Крамор запирался в каморке и резкими линиями торопливо изузоривал белое поле пришпиленного к столу ватмана. Ликовал, когда из хаоса линий вдруг начинало проступать так взволновавшее его видение. Еще миг, всего несколько уверенных, метких и четких штрихов, и вот оно, желанное. Затаив дыхание, зажав в кулаке растрепанную бороду, Крамор наносил эти недостающие штрихи и… холодел от ужаса. Рожденная в исступленном труде, сотканная из множества разнообразных нитей, картина вдруг расползалась, изображенные на ней лица, дома, машины обособлялись, мертвели, и живой рисунок превращался в бездушную фотографию.

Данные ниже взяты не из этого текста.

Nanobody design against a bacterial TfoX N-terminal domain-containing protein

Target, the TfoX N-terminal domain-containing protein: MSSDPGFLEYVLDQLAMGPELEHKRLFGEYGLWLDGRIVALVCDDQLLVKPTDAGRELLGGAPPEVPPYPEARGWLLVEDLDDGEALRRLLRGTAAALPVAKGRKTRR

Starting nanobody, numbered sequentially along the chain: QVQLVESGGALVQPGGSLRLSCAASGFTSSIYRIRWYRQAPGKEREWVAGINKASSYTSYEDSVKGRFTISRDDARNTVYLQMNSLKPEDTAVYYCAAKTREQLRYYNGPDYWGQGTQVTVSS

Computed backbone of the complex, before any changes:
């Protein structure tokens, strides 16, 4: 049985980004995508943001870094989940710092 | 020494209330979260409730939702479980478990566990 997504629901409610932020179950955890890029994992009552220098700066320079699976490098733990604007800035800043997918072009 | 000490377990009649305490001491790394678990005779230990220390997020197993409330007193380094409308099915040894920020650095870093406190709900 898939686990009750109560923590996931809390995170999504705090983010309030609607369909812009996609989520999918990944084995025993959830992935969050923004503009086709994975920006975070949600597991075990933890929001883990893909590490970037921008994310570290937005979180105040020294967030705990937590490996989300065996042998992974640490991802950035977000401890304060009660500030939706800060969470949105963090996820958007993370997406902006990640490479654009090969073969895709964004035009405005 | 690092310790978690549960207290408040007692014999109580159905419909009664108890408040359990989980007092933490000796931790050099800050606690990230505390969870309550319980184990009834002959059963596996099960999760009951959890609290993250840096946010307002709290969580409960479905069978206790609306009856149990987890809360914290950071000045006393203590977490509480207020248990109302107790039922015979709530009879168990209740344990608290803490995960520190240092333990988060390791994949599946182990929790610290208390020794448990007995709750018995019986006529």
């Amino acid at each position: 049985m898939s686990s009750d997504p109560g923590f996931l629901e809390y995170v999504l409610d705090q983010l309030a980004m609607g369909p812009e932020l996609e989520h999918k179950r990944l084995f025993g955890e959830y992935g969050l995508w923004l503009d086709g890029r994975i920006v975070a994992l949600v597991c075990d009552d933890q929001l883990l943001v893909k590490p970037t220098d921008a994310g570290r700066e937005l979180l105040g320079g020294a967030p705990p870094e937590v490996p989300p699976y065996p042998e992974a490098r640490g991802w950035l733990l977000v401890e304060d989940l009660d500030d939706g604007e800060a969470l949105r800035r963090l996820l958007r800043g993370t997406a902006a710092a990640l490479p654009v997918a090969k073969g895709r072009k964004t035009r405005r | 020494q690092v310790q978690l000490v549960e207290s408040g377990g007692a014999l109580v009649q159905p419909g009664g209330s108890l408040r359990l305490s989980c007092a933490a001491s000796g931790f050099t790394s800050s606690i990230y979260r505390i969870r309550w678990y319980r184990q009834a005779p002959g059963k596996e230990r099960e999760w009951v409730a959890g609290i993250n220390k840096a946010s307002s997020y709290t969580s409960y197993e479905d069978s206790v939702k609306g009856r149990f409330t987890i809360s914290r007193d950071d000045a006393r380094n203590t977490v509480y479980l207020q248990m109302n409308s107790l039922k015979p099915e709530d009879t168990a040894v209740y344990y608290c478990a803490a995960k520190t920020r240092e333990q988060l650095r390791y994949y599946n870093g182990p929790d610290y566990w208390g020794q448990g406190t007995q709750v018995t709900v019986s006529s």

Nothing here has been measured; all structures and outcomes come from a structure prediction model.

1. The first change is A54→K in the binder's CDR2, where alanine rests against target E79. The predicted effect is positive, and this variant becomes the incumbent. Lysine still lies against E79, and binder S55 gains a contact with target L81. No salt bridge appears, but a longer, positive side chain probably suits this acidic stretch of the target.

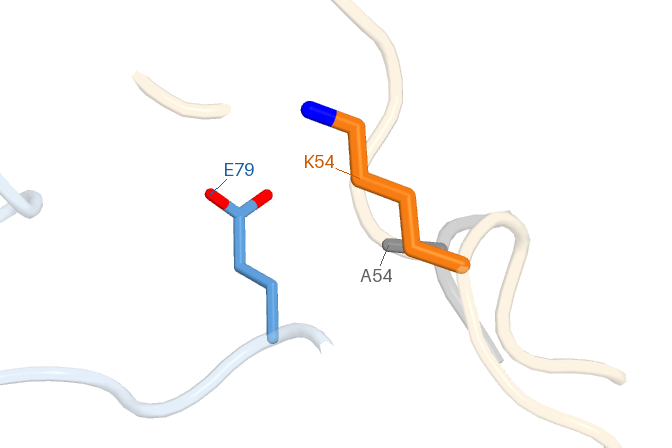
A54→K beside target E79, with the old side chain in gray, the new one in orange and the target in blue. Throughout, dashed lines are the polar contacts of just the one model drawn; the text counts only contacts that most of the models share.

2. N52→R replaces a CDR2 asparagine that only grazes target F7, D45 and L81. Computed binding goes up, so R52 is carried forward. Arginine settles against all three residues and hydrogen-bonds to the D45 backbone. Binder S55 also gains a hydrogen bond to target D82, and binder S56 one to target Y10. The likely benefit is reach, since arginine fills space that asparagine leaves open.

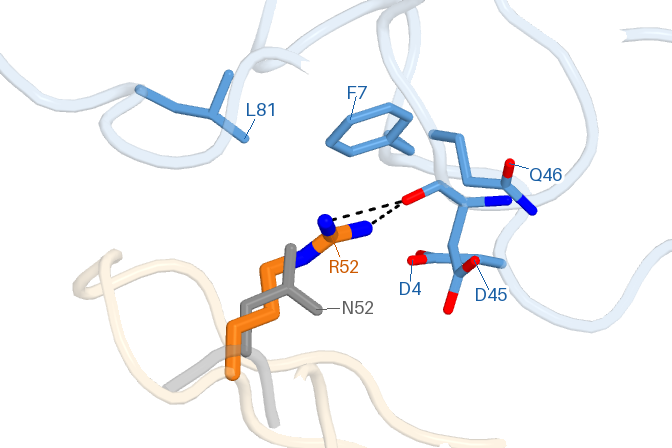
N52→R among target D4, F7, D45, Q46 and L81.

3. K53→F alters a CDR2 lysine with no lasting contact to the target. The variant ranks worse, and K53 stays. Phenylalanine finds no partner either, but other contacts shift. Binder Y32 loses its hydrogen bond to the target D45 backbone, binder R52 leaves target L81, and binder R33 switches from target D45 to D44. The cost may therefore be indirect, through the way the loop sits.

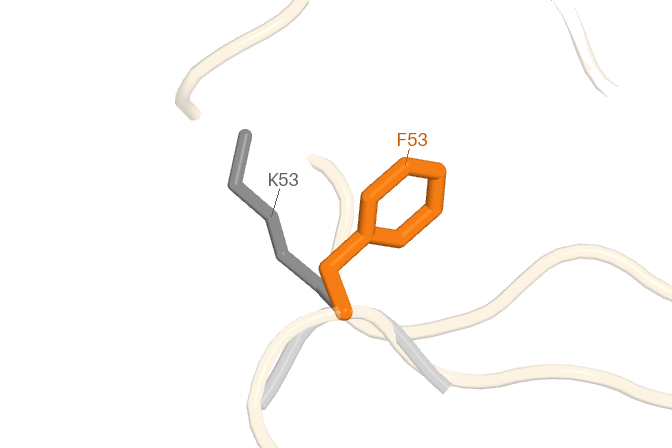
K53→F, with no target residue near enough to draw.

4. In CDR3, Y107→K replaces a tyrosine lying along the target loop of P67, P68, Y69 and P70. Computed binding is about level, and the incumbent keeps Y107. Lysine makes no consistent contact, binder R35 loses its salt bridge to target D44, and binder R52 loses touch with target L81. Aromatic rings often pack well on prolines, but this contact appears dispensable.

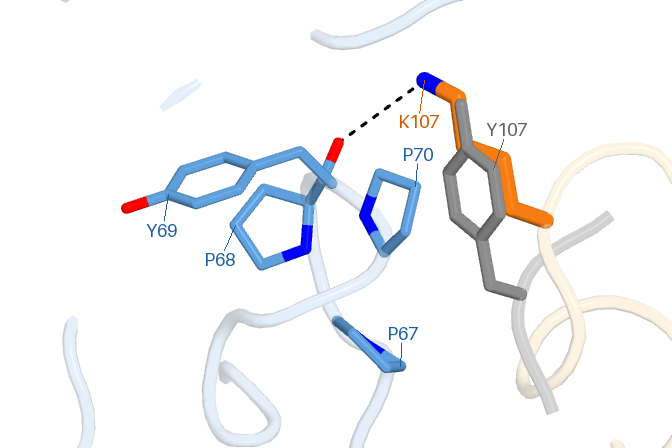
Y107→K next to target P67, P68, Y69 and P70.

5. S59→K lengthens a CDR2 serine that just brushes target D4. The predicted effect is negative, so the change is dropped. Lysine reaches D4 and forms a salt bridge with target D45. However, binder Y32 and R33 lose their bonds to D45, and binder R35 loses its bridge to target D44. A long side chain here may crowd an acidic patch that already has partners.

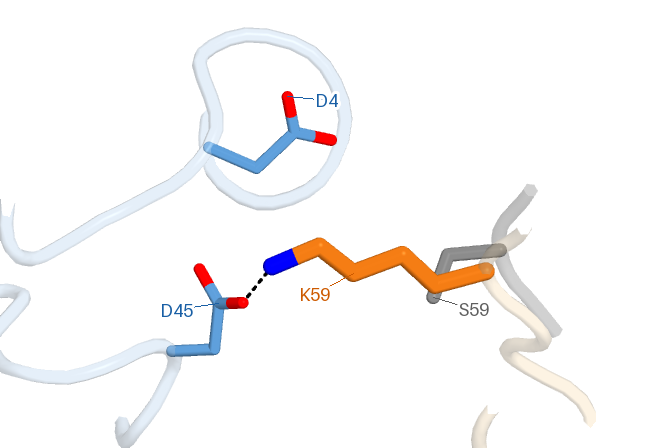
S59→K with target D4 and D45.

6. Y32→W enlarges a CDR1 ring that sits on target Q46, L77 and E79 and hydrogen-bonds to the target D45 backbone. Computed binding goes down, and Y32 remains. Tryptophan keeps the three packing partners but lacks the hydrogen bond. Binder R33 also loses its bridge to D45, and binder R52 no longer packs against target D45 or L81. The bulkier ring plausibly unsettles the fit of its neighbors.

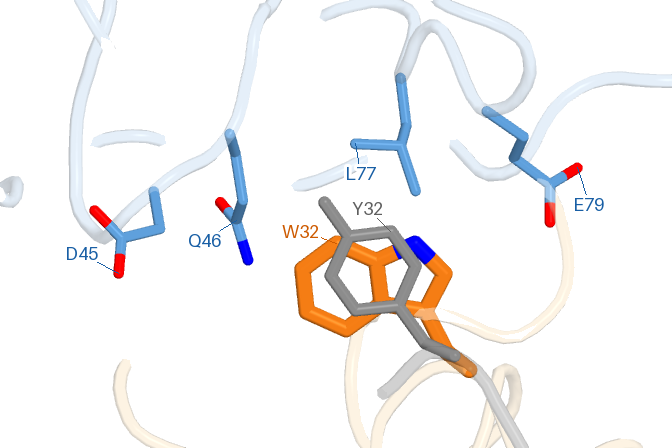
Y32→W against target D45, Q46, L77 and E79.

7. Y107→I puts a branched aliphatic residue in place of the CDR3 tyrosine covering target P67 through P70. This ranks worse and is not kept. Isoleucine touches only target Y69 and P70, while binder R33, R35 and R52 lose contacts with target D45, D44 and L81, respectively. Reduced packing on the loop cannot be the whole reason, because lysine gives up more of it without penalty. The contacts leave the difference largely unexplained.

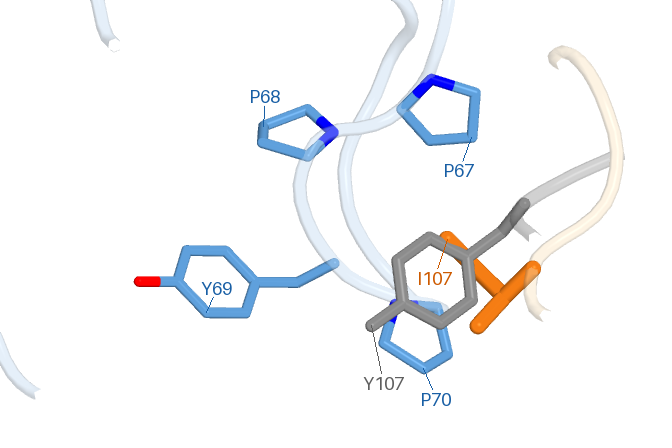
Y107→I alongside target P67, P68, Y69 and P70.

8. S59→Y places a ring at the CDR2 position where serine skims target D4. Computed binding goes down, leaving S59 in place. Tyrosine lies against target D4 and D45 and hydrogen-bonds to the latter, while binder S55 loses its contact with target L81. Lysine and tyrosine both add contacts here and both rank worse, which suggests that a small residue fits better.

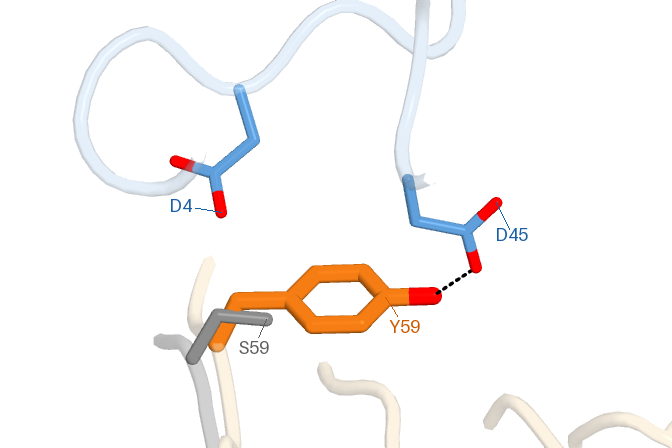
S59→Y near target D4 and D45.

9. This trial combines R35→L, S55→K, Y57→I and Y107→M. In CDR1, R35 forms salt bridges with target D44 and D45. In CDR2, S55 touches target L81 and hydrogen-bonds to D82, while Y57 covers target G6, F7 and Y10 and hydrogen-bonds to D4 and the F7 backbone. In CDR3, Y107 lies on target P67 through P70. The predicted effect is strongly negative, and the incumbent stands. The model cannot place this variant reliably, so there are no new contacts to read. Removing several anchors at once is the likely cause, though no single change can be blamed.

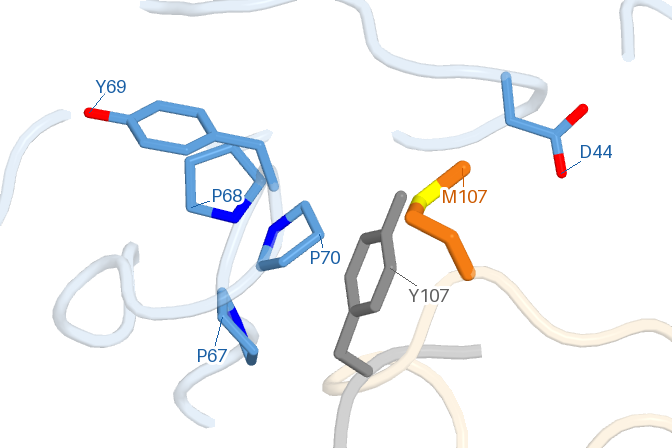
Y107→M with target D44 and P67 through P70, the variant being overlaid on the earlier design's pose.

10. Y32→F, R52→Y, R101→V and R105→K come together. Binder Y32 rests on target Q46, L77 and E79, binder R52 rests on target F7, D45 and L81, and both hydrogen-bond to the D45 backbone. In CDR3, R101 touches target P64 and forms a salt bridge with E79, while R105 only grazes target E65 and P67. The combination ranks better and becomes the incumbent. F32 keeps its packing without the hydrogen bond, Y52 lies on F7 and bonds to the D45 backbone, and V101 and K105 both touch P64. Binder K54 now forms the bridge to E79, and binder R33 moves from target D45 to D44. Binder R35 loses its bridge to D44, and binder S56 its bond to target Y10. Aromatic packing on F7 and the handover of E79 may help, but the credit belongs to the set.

Отступив от листа, обессиленный Остап Крамор прилипал подбородком к груди и, закрыв глаза, долго отходил, успокаивался. Усилием воли он вызывал в памяти так поразившие его лица, соединял отдельные эпизоды воедино. И снова, дрогнув, оживала душа, струя те самые чувства, какие только что двигали его рукой. Миг — и Остап преображался. От недавней расслабленности — ни следа. Он хватал чистый лист и с яростью, кроша и ломая карандаши, принимался рисовать. И вновь на белом поле появлялись контуры строительных лесов, двигались краны, маячили силуэты людей и машин. Но чем больше становилось таких вот невыдуманных деталей, тем бледней делалась вся картина…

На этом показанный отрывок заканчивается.